Wednesday, June 27, 2012

Analyzing Minor's Struggles


Mike Minor was hammered by the Red Sox in his last outing. While its no earth-shattering news that he's been struggling, Fredi wants to keep using him in the series against the Nationals this weekend. He's sure to be on a short leash, though. Should he put up another poor performance, the Braves already have options in-house with Medlen and Teheran and are reportedly looking to make moves for a veteran starter.
Mike Minor has an un-serviceable 6.14 ERA, 5.52 FIP, and 4.56 xFIP. He has been inconsistent to say the least. 

After checking his splits and pitch profile, a few things jumped out at me: 
First, holy crap Minor gets worse as the game goes on. Towards the beginning of the game, he has been effective with his stuff. In the middle innings however... its a different story. 


SplitERAHRBBSOBAOBPSLGOPS
Innings 1-33.8651439.215.281.356.637
Innings 4-69.36131827.348.417.6951.112


Second, a high walk rate. 9.4% is close to the bottom in the league - not quite in very worst tier, but far below middle of the pack. This is clear evidence that he has trouble commanding his pitches. He is 8 of 9 in walking someone in 3-0 counts. 

Third, He gives up a ton of HRs. 18 leads the league. In 14 appearances, mind you

Fourth. Curiously,  his "stuff" is not bad at all.  His slider and curveball have decent amount of movement on them.
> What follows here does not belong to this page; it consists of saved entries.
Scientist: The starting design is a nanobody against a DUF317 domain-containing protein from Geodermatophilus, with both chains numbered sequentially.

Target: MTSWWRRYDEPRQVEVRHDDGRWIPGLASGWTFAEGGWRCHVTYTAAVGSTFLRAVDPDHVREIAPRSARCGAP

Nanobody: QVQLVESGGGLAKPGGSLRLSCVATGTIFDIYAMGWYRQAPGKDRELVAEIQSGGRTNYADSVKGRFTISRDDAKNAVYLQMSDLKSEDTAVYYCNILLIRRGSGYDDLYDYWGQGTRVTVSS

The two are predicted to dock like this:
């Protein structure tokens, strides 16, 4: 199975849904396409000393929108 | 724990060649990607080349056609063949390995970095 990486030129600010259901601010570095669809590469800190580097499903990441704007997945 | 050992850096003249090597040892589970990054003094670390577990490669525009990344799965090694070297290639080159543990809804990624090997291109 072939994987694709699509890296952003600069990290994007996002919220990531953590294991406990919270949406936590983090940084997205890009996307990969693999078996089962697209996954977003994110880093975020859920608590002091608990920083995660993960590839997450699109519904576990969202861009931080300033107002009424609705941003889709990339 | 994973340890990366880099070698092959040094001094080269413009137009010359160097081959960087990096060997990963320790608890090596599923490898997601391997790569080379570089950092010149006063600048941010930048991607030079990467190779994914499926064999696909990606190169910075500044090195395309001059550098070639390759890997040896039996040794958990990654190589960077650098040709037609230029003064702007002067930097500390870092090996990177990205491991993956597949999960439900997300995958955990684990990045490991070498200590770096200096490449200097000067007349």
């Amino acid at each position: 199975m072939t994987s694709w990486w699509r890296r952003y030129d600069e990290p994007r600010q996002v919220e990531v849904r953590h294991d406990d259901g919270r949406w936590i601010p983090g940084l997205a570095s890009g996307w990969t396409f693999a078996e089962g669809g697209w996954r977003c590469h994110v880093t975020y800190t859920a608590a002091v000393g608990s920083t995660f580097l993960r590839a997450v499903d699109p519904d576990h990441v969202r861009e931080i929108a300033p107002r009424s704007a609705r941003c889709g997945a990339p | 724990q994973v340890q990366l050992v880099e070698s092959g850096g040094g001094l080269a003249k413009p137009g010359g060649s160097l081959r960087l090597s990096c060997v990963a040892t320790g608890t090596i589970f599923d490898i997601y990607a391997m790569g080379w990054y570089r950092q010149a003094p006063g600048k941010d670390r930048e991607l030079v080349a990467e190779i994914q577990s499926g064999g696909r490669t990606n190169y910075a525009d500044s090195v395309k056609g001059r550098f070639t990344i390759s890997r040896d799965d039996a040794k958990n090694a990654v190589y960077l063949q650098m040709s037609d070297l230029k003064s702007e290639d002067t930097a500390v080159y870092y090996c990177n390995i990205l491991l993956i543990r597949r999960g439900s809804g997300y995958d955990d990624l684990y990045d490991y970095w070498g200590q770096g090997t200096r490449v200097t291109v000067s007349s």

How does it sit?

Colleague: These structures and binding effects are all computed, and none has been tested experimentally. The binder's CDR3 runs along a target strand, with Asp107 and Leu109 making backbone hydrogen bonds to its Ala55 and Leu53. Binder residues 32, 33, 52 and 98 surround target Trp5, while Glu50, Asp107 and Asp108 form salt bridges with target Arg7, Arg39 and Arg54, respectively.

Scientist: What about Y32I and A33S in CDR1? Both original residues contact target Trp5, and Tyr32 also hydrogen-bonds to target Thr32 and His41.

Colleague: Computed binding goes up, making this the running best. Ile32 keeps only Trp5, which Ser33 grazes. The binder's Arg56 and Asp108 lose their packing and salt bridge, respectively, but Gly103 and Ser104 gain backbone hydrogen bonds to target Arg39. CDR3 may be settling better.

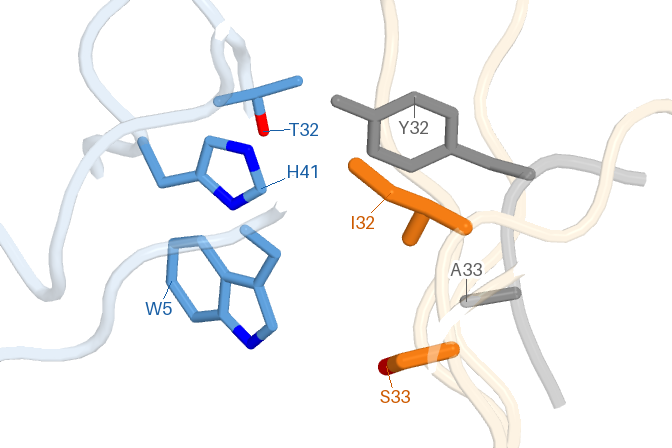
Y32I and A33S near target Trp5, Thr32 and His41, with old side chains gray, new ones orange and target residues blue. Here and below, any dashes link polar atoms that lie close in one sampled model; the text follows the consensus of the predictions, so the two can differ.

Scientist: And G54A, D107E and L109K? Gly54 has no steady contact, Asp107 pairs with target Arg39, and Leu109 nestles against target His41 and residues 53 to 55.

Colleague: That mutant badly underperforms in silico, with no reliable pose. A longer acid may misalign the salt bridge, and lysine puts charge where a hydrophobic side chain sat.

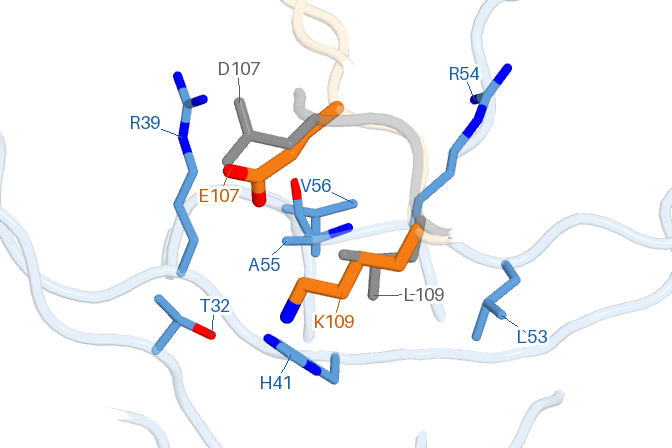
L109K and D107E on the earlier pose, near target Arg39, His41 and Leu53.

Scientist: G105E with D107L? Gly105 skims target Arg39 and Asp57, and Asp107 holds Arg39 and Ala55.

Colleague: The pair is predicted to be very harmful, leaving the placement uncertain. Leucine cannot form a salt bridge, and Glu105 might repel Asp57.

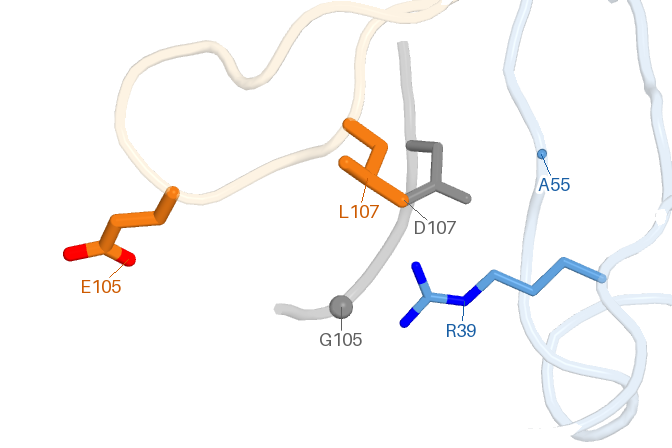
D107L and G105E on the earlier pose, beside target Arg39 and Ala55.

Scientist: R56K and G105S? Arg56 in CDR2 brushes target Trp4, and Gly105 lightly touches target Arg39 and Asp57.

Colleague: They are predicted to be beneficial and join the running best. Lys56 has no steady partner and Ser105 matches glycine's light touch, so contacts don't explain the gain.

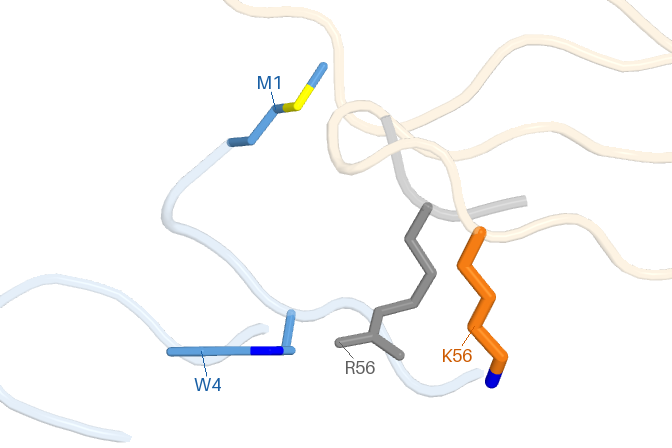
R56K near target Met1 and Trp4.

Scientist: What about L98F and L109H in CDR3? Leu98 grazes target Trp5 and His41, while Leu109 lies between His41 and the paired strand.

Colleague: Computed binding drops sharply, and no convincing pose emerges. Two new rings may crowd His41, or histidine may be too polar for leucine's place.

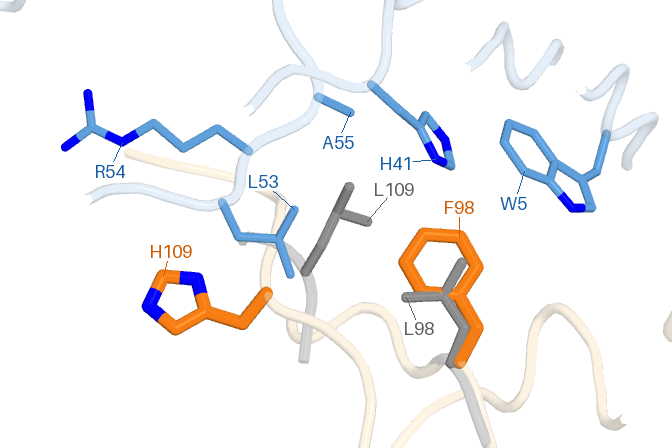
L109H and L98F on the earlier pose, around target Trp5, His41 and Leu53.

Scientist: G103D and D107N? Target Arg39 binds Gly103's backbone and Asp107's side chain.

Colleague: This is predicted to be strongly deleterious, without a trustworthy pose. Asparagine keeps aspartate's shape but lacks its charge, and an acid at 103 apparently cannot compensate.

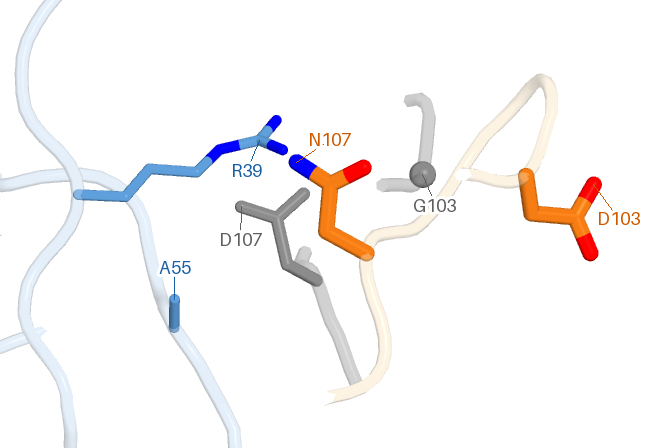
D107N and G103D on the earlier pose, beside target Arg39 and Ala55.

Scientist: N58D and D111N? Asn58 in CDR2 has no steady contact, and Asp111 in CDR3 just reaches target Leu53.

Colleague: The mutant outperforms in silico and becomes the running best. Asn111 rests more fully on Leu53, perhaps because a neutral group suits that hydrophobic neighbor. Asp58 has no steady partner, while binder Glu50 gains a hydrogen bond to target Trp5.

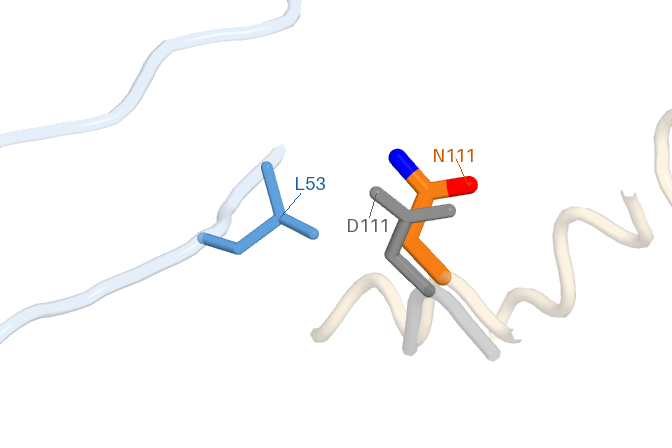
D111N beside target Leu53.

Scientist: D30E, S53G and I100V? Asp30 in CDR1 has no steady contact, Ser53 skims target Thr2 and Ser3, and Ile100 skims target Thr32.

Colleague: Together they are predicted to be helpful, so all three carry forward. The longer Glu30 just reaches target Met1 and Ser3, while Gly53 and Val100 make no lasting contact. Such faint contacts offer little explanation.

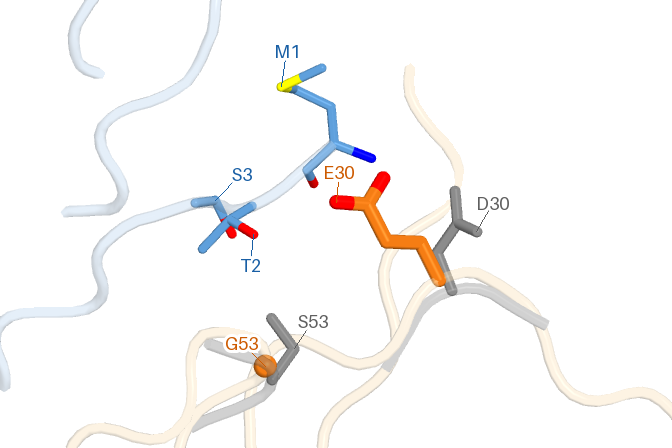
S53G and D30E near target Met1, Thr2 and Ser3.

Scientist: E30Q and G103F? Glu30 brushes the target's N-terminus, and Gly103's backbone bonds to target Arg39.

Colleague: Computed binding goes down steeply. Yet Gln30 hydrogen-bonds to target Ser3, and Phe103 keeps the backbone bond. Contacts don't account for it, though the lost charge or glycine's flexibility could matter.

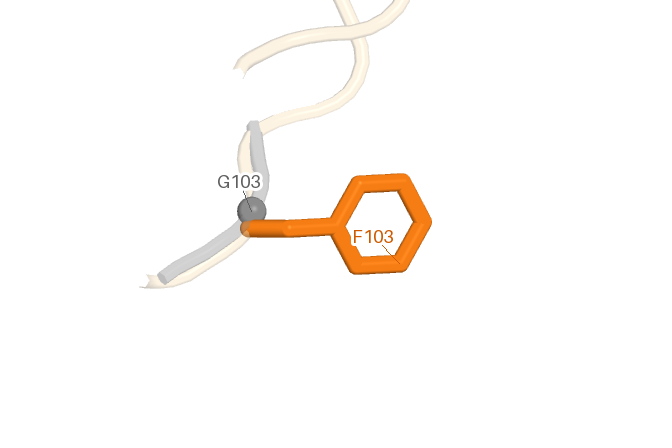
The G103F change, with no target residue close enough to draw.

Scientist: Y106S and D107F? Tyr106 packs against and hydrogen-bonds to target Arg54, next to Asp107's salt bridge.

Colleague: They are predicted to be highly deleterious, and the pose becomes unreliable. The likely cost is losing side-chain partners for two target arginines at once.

His changeup has a respectable -6.6 MPH drop in speed compared to his fastball.

All of this leads me to the conclusion that Mike Minor's troubles stem from inability to make effective adjustments as the game wears on. Itunlikely that he just magically loses his stuff - he shouldn't be that tired by the 4th or 5th inning. But hitters get ridiculously better once they've already seen him that day.  They are able to sit on pitches, predict them accurately, and smash them out of the park. In fact, his line drive rate has taken a tumble by 7%, but it seems that this is because any time a ball gets hit hard, it's walloped into the tenth row (16.5% HR/FB ratio). Because his stuff hasn't been bad, there must be something tipping hitters off and preventing Minor from fooling them, be it pitch sequence, pitch location, arm slot, or arm speed.
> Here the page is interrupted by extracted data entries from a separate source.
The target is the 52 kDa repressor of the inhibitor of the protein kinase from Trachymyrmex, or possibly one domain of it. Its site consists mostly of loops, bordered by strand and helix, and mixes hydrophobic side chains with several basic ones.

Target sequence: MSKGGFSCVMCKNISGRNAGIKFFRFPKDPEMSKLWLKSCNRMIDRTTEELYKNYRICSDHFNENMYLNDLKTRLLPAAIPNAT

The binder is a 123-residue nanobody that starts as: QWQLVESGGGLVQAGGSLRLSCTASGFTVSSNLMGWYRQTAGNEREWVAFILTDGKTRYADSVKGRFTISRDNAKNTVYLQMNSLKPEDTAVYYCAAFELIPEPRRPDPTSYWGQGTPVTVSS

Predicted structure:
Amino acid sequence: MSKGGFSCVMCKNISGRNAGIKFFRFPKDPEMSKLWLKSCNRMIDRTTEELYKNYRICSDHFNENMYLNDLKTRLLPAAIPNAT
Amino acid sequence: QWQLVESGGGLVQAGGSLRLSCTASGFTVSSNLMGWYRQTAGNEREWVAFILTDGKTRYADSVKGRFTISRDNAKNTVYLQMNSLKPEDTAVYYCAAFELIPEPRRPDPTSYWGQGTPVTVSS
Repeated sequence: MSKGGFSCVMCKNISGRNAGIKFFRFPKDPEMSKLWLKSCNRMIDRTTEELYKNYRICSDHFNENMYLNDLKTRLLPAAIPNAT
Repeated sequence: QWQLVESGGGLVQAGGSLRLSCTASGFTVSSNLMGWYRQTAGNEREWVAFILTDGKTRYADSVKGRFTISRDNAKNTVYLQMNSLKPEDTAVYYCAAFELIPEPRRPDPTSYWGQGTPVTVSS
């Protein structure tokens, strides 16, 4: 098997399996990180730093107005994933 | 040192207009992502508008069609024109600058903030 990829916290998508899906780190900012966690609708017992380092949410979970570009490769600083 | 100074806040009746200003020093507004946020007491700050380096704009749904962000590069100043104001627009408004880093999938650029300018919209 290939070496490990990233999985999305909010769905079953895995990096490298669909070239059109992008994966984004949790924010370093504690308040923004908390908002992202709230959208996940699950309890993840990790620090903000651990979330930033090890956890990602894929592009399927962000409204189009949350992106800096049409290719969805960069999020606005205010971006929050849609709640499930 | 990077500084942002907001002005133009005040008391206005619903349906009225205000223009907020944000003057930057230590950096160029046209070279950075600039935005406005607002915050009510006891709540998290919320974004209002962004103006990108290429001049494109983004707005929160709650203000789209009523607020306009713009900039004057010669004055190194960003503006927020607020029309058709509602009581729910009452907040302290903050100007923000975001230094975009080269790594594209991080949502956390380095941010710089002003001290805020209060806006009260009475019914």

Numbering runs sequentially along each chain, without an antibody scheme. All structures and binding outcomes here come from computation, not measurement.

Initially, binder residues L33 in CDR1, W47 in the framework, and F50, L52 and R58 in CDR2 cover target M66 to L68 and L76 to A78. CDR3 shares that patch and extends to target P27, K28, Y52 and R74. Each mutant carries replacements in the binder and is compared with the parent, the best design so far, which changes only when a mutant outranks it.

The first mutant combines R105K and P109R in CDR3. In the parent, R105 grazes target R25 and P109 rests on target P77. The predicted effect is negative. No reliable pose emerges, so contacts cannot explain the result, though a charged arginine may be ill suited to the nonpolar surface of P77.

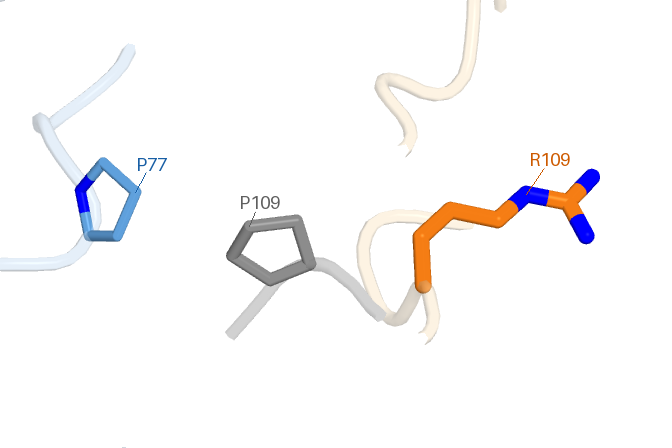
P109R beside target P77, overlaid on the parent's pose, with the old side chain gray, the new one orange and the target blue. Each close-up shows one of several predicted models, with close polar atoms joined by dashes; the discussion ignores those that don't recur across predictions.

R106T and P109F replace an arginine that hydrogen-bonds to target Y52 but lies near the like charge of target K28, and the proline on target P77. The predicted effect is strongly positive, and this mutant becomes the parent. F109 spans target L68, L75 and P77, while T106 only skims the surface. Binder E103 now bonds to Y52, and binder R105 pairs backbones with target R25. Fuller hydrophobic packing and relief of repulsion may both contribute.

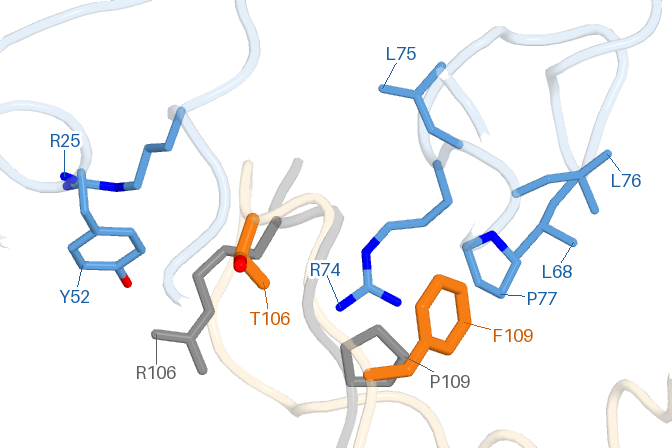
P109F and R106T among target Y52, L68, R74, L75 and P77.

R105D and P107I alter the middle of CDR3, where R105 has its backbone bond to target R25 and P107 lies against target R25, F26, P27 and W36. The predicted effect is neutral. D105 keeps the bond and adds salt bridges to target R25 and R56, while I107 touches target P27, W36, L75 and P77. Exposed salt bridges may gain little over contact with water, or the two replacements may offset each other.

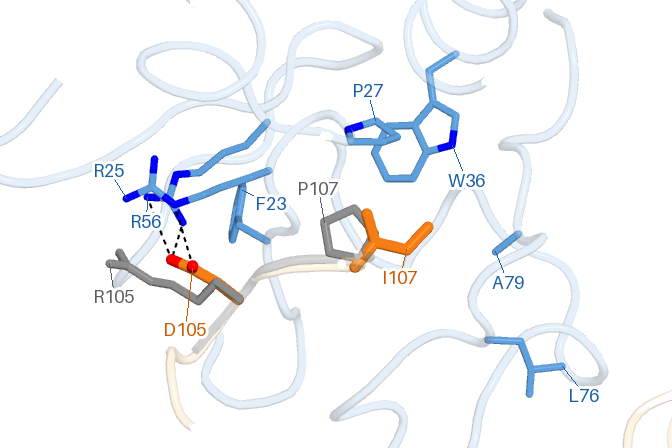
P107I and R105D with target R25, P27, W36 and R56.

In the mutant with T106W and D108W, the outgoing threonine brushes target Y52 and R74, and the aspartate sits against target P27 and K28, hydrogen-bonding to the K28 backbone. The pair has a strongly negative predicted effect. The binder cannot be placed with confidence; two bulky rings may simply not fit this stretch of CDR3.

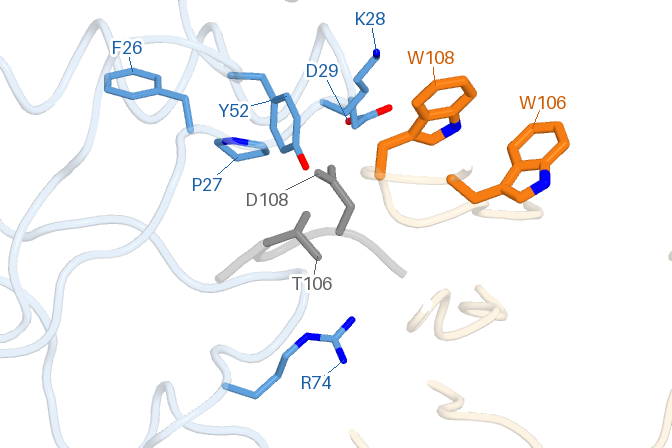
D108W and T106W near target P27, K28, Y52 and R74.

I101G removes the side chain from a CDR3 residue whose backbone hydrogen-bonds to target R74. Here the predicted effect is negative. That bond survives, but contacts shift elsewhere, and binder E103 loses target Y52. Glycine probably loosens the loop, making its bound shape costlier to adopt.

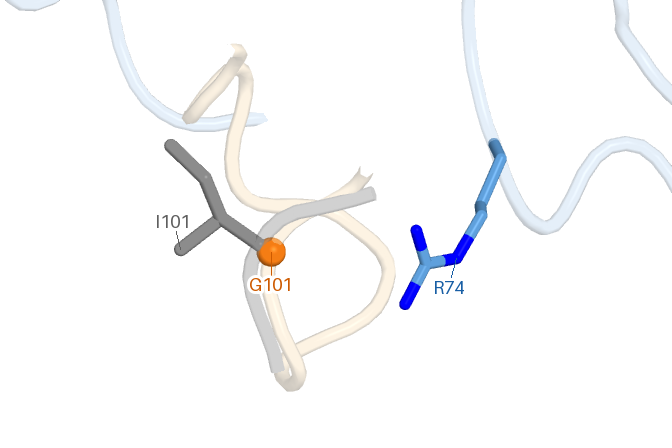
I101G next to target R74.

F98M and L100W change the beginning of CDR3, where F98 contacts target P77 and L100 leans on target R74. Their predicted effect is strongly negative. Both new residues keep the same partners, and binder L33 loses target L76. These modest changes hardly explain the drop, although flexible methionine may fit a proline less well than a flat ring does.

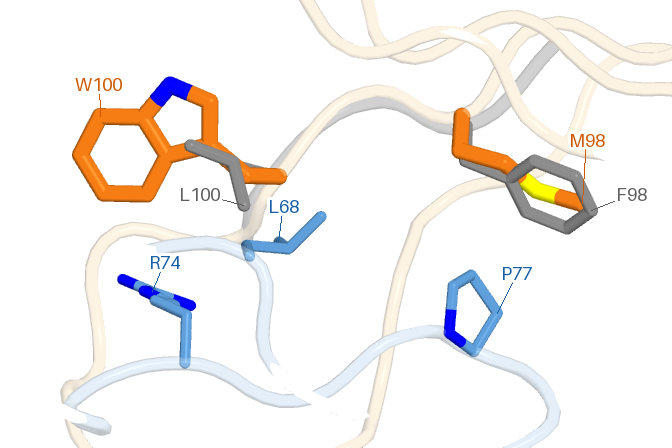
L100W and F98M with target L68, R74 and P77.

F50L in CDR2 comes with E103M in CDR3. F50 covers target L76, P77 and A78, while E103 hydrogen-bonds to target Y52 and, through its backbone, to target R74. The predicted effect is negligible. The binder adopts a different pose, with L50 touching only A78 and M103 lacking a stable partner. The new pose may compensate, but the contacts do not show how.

His batted ball profile for his changeup is a telling example: despite having a solid speed drop from his 4-seam, the changeup gets slammed for a HR a whopping 2.5% of the time. With a vast majority of Minor's homers coming the middle innings, it might be that batters know to look for an ever-so-slightly slower arm speed to tip off the pitch. 


All of this is compounded by weak control, which puts men on base for home runs to drive in, prevents Minor from implementing damage control measures, causes his ERA to skyrocket, and lose games for the Braves. 


Unless Minor fixes whatever ails him the second and third times through the lineup whether it be pitch sequence or arm mechanics on his offspeed stuff, the Braves cannot rely on him down the stretch (-0.4 WAR) if they want to stay competitive in the National League.